── Excerpted data ──

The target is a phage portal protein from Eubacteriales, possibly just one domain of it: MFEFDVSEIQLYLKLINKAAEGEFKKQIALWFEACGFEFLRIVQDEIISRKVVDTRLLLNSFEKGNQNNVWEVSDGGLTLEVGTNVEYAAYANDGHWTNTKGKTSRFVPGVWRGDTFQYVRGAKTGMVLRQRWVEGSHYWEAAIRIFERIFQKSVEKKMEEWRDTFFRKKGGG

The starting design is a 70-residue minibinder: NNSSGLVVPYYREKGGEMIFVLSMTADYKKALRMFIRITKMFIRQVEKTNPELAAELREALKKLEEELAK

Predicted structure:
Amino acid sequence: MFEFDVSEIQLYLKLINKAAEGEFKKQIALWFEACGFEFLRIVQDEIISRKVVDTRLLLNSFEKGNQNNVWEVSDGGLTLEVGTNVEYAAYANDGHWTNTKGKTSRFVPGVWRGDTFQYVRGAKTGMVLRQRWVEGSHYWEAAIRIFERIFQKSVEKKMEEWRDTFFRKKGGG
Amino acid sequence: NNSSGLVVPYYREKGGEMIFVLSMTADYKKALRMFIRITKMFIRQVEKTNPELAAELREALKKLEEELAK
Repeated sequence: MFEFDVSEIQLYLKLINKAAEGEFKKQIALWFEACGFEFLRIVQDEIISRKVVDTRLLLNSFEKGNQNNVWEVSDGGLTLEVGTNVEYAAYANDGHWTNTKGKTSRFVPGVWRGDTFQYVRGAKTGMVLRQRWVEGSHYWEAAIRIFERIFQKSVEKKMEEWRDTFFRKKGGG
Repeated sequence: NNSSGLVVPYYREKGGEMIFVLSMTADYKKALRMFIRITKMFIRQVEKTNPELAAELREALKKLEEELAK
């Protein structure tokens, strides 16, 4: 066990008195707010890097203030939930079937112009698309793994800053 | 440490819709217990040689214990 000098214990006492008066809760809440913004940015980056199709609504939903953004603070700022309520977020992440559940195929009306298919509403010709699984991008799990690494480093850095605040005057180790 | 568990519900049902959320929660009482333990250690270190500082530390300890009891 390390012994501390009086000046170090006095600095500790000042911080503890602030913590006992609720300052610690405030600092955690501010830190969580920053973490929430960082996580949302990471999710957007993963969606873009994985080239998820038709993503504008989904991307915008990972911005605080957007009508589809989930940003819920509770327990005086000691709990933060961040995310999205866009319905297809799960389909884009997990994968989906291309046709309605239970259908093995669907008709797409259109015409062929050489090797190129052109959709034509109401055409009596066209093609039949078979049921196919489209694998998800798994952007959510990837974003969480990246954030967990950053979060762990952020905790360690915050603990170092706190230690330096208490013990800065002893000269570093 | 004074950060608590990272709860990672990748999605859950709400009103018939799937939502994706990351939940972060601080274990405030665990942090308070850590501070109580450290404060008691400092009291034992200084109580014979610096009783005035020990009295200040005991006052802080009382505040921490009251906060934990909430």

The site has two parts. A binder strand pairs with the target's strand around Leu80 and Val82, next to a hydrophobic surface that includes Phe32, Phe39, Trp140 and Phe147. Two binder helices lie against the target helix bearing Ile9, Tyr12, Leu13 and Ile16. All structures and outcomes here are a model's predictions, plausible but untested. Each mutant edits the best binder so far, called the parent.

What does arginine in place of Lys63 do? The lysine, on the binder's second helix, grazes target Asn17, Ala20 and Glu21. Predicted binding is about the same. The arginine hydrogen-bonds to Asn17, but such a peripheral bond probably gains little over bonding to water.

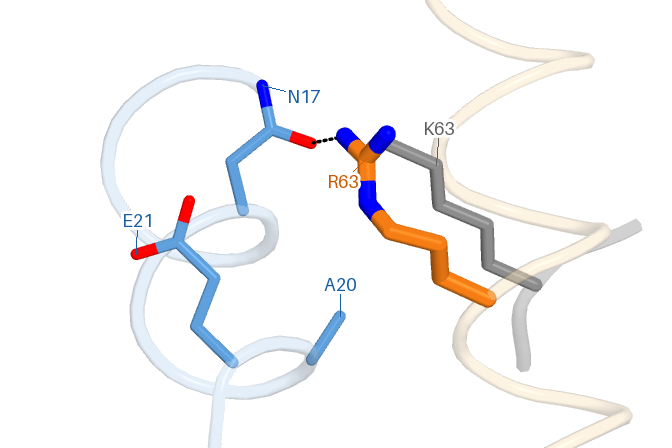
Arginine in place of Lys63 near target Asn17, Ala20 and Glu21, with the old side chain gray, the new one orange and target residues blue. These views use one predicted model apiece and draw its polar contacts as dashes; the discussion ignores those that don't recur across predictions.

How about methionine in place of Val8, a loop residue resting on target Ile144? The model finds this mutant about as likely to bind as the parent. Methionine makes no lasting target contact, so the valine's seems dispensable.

───

## Exercise
A verbatim copy of every entry is wanted; the pictures stay out of it.

## Reply
The target is a phage portal protein from Eubacteriales, possibly just one domain of it: MFEFDVSEIQLYLKLINKAAEGEFKKQIALWFEACGFEFLRIVQDEIISRKVVDTRLLLNSFEKGNQNNVWEVSDGGLTLEVGTNVEYAAYANDGHWTNTKGKTSRFVPGVWRGDTFQYVRGAKTGMVLRQRWVEGSHYWEAAIRIFERIFQKSVEKKMEEWRDTFFRKKGGG

The starting design is a 70-residue minibinder: NNSSGLVVPYYREKGGEMIFVLSMTADYKKALRMFIRITKMFIRQVEKTNPELAAELREALKKLEEELAK

Predicted structure:
Amino acid sequence: MFEFDVSEIQLYLKLINKAAEGEFKKQIALWFEACGFEFLRIVQDEIISRKVVDTRLLLNSFEKGNQNNVWEVSDGGLTLEVGTNVEYAAYANDGHWTNTKGKTSRFVPGVWRGDTFQYVRGAKTGMVLRQRWVEGSHYWEAAIRIFERIFQKSVEKKMEEWRDTFFRKKGGG
Amino acid sequence: NNSSGLVVPYYREKGGEMIFVLSMTADYKKALRMFIRITKMFIRQVEKTNPELAAELREALKKLEEELAK
Repeated sequence: MFEFDVSEIQLYLKLINKAAEGEFKKQIALWFEACGFEFLRIVQDEIISRKVVDTRLLLNSFEKGNQNNVWEVSDGGLTLEVGTNVEYAAYANDGHWTNTKGKTSRFVPGVWRGDTFQYVRGAKTGMVLRQRWVEGSHYWEAAIRIFERIFQKSVEKKMEEWRDTFFRKKGGG
Repeated sequence: NNSSGLVVPYYREKGGEMIFVLSMTADYKKALRMFIRITKMFIRQVEKTNPELAAELREALKKLEEELAK
């Protein structure tokens, strides 16, 4: 066990008195707010890097203030939930079937112009698309793994800053 | 440490819709217990040689214990 000098214990006492008066809760809440913004940015980056199709609504939903953004603070700022309520977020992440559940195929009306298919509403010709699984991008799990690494480093850095605040005057180790 | 568990519900049902959320929660009482333990250690270190500082530390300890009891 390390012994501390009086000046170090006095600095500790000042911080503890602030913590006992609720300052610690405030600092955690501010830190969580920053973490929430960082996580949302990471999710957007993963969606873009994985080239998820038709993503504008989904991307915008990972911005605080957007009508589809989930940003819920509770327990005086000691709990933060961040995310999205866009319905297809799960389909884009997990994968989906291309046709309605239970259908093995669907008709797409259109015409062929050489090797190129052109959709034509109401055409009596066209093609039949078979049921196919489209694998998800798994952007959510990837974003969480990246954030967990950053979060762990952020905790360690915050603990170092706190230690330096208490013990800065002893000269570093 | 004074950060608590990272709860990672990748999605859950709400009103018939799937939502994706990351939940972060601080274990405030665990942090308070850590501070109580450290404060008691400092009291034992200084109580014979610096009783005035020990009295200040005991006052802080009382505040921490009251906060934990909430």

The site has two parts. A binder strand pairs with the target's strand around Leu80 and Val82, next to a hydrophobic surface that includes Phe32, Phe39, Trp140 and Phe147. Two binder helices lie against the target helix bearing Ile9, Tyr12, Leu13 and Ile16. All structures and outcomes here are a model's predictions, plausible but untested. Each mutant edits the best binder so far, called the parent.

What does arginine in place of Lys63 do? The lysine, on the binder's second helix, grazes target Asn17, Ala20 and Glu21. Predicted binding is about the same. The arginine hydrogen-bonds to Asn17, but such a peripheral bond probably gains little over bonding to water.

Arginine in place of Lys63 near target Asn17, Ala20 and Glu21, with the old side chain gray, the new one orange and target residues blue. These views use one predicted model apiece and draw its polar contacts as dashes; the discussion ignores those that don't recur across predictions.

How about methionine in place of Val8, a loop residue resting on target Ile144? The model finds this mutant about as likely to bind as the parent. Methionine makes no lasting target contact, so the valine's seems dispensable.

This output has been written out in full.